Major Oil Traders Warn One Billion Barrel Shortfall Is Locked In, Hormuz Closure Could Trigger Recession
April 22 — The chief executive of Vitol cautioned on Tuesday that even if hostilities in the Middle East were to cease immediately, the oil market faces an irreversible shortfall of at least one billion barrels of crude and refined products. Speaking at a commodities summit in Lausanne, Vitol CEO Russell Hardy said attacks on Gulf energy infrastructure and the effective closure of the Strait of Hormuz since late February have already removed roughly 12 million barrels per day from the market.
Hardy estimated that between 600 million and 700 million barrels have likely been lost to date and argued that the remaining shortfall is effectively locked in, because restoring damaged or idled facilities will require substantial time even after operations resume. He noted that a one billion barrel deficit corresponds to approximately ten days of global oil consumption and exceeds by more than twofold the volumes previously released from strategic petroleum reserves to mitigate supply shocks.

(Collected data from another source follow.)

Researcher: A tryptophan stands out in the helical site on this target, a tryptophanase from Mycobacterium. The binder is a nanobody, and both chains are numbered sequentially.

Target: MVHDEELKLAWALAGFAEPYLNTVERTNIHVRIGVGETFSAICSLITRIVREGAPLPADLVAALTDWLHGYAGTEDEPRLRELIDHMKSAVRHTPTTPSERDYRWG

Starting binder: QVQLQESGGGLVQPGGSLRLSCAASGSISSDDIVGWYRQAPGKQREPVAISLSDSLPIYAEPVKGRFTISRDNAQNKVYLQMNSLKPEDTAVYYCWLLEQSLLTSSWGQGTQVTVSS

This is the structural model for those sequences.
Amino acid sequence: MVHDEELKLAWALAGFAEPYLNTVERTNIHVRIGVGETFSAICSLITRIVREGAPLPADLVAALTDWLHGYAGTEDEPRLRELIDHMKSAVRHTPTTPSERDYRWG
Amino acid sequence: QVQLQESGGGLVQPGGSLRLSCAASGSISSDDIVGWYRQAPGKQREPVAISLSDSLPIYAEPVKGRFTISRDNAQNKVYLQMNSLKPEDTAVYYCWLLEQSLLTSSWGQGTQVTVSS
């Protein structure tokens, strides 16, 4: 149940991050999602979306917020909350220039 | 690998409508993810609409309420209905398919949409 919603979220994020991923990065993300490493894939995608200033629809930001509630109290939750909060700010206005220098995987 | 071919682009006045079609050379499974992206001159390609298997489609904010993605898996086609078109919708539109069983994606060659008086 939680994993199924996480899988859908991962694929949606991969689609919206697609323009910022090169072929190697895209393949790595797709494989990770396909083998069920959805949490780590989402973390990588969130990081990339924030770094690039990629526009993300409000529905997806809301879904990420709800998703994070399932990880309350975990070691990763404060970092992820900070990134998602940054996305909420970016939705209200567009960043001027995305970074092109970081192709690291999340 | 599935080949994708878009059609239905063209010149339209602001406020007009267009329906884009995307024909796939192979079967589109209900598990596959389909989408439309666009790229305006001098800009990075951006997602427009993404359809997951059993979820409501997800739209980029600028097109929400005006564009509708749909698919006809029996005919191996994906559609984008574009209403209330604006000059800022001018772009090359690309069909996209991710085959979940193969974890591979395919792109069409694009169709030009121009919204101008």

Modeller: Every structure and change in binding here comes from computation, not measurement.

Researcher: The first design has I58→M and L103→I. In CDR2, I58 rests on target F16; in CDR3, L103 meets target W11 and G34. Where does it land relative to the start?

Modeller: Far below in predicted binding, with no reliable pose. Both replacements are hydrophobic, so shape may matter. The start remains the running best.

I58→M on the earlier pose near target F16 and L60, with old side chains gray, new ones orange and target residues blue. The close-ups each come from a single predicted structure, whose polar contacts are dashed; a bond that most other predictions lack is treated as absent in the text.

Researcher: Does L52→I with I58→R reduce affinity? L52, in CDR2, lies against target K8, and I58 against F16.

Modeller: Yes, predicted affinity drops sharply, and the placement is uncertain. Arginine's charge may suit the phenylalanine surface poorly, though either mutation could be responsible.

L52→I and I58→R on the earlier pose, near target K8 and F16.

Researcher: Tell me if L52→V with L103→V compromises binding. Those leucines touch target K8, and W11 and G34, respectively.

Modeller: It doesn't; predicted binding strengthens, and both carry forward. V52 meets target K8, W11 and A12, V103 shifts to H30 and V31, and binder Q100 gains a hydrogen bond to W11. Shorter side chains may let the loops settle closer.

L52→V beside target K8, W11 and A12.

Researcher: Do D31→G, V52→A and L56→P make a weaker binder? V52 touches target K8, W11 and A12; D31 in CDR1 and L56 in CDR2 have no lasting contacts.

Describing the current disruption as the most severe he has encountered in nearly four decades in the commodities business, Hardy said the scale of the impact surpasses the energy shock that followed the 1990 Iran‑Iraq war. He observed that spare production capacity then was more widely available outside the immediate conflict zone, whereas today most idle capacity lies within the Strait of Hormuz, making the present shock more direct and acute.
Executives from other major trading houses issued parallel warnings. Gunvor CEO Gary Pederse cautioned that a prolonged closure of the Strait of Hormuz would produce significant cascading effects across energy supply chains. Gunvor’s head of research, Frederic Lassere, warned that if the strait remained closed through the end of July, the conflict risked escalating into a macroeconomic shock capable of precipitating a global recession.
Trafigura CEO Richard Holtum emphasized that the burden of surging energy prices will fall disproportionately on less affluent countries. Drawing a parallel with Europe’s 2022 gas crisis, when a third of gas supplies were lost without triggering continent‑wide blackouts, Holtum said wealthier nations will prioritize protecting domestic consumers while countries with weaker purchasing power will face demand destruction.
Market analysts also expressed concern. Helima Croft, global head of commodity strategy at RBC Capital Markets, suggested that part of the U.S. equity market’s resilience reflects traders’ misplaced expectations that the conflict would be resolved quickly, and she cautioned that outcomes depend on uncertain diplomatic dynamics. Amrita Sen, market intelligence director at Energy Aspects, estimated that even if shipping through the Strait of Hormuz recovered to 50% of normal levels by late May, the market would still forfeit about 450 million barrels of refined products such as diesel and gasoline.
Sen added that, absent demand destruction driven by sustained high prices, the global refining sector currently lacks spare capacity to close a gap of this magnitude, implying that the fuel shortfall might not be fully addressed until after 2030.